Lionfish, native to the South Pacific, are occasionally sighted in the waters of Biscayne National Park (Photo courtesy of Tobias Biehl).

There are so many ways to get involved with the campaign for coral reef conservation, and a great place to start is at Biscayne National Park, where participating in the celebration of the International Year of the Reef is both fun and fulfilling for adults and children.


If You Go

Contact Information
Phone: 305-230-PARK (305-230-7275)


The beginning portion of the park can be reached from either the Florida Turnpike or from U.S. 1.
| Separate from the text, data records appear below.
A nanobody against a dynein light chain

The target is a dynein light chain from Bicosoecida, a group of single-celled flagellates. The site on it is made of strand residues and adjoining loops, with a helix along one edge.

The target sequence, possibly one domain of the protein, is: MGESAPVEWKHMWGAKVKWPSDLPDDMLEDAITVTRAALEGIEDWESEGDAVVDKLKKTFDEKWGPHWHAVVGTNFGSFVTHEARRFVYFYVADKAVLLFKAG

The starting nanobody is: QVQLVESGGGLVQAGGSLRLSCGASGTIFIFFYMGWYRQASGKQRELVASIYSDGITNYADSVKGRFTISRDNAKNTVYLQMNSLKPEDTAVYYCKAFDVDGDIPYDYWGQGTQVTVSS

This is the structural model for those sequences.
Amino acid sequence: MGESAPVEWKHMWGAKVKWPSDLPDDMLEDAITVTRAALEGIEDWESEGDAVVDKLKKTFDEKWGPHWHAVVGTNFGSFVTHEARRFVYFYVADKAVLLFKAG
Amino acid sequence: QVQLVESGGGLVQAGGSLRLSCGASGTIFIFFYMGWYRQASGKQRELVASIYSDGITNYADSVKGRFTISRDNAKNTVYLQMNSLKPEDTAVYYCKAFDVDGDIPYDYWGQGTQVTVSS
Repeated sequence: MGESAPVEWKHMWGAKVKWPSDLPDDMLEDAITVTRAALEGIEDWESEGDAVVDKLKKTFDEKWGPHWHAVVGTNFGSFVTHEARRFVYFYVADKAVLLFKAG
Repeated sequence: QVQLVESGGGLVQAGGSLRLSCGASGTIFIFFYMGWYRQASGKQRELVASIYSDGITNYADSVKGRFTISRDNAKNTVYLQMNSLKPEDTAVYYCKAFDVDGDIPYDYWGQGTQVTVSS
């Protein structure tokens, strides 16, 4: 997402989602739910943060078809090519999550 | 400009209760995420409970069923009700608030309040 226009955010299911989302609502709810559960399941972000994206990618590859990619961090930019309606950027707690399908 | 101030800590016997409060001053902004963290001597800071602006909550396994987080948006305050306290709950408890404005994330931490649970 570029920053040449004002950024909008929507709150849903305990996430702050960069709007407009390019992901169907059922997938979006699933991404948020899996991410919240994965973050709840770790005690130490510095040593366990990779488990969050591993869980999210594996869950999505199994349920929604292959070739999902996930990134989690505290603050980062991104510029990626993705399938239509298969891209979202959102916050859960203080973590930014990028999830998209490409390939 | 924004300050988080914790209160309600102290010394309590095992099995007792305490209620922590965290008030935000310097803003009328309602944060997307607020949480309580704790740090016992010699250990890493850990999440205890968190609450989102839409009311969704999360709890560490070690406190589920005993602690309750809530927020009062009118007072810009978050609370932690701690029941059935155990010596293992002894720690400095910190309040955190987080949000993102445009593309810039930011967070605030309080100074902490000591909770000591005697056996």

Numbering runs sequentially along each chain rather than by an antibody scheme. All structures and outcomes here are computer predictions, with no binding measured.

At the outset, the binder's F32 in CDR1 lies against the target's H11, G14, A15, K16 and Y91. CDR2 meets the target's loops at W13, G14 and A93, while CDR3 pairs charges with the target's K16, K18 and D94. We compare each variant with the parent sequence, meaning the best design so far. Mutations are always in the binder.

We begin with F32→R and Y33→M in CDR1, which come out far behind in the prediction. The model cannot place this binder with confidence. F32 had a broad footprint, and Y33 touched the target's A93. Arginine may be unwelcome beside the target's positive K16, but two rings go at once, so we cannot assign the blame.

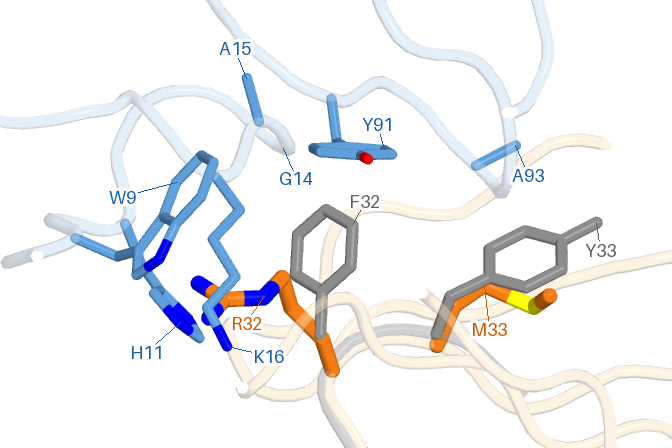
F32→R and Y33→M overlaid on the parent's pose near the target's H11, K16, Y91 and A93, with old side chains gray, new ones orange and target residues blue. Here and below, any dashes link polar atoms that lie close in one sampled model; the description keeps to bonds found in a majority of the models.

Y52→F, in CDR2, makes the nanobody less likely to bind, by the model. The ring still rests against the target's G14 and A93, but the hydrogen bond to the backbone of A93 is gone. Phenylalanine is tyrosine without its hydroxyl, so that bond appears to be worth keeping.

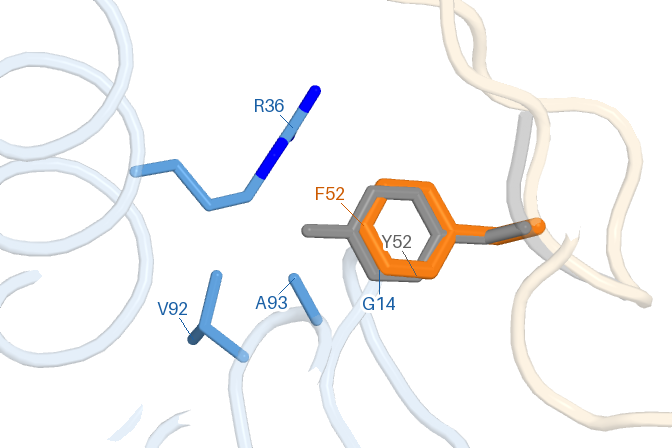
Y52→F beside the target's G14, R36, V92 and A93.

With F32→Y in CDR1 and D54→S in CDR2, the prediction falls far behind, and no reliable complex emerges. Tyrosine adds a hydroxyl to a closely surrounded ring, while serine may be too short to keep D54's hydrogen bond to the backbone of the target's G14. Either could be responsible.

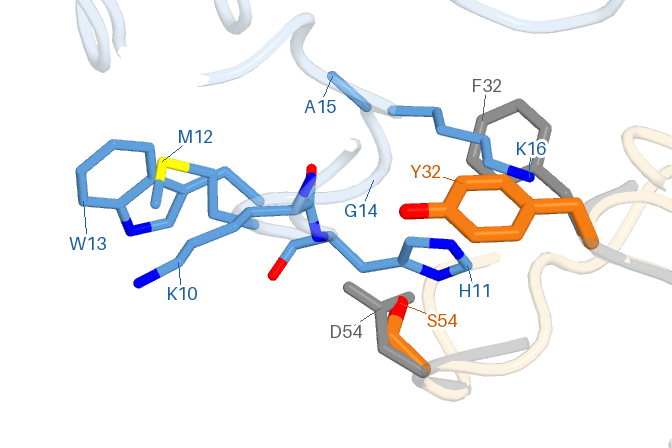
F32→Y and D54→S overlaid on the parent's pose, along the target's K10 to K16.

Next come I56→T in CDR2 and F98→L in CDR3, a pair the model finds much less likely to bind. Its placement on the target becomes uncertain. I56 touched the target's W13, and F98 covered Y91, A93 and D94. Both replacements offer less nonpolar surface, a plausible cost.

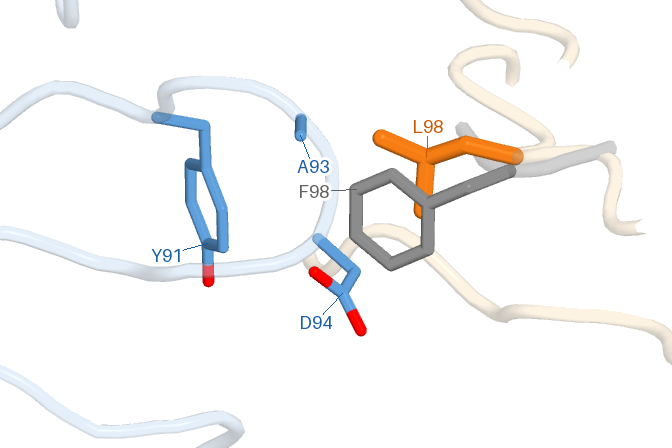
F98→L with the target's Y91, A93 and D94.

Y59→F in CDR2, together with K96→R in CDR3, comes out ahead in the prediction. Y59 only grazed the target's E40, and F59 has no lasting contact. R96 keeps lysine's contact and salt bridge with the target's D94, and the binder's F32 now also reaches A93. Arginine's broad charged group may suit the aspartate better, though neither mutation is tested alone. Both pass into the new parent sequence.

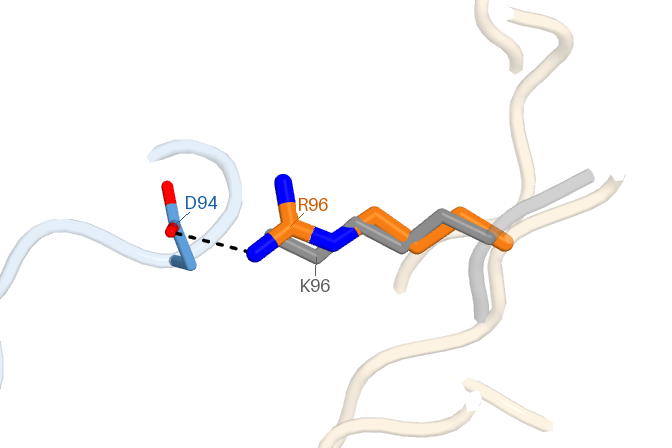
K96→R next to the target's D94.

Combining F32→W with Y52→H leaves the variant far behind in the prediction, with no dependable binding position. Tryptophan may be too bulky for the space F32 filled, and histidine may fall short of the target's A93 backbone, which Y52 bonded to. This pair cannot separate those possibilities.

  • If you are traveling from the North, take the Florida Turnpike south to Exit 6 (Speedway Boulevard). Turn left from the exit ramp and continue south to SW 328th Street (North Canal Drive). Turn left and continue to the end of the road. The Park is approximately five miles, and the entrance is on the left.
  • If traveling from U.S. 1, drive south to Homestead. Turn left on SW 328th Street (North Canal Drive), and continue to the end of the road. The park is approximately nine miles, and the entrance is on the left.
  • If you are traveling from the South, take U.S. 1 (Overseas Highway), north to Homestead. Turn right on SW 328th Street (North Canal Drive, which is the first light after Florida Turnpike entrance), and continue to the end of the road. The entrance to the park approximately nine miles on the left.

Hours of Operation:

  • The water portion of Biscayne National Park is open 24 hours a day, but Adams Key (accessible only by boat) is a day use area only.
  • The Convoy Point, which is where the park’s headquarters and visitor center are located, is open daily from 7 a.m. to 5:30 p.m., and the Dante Fascell Visitor Center is open daily from 9 a.m. to  5 p.m.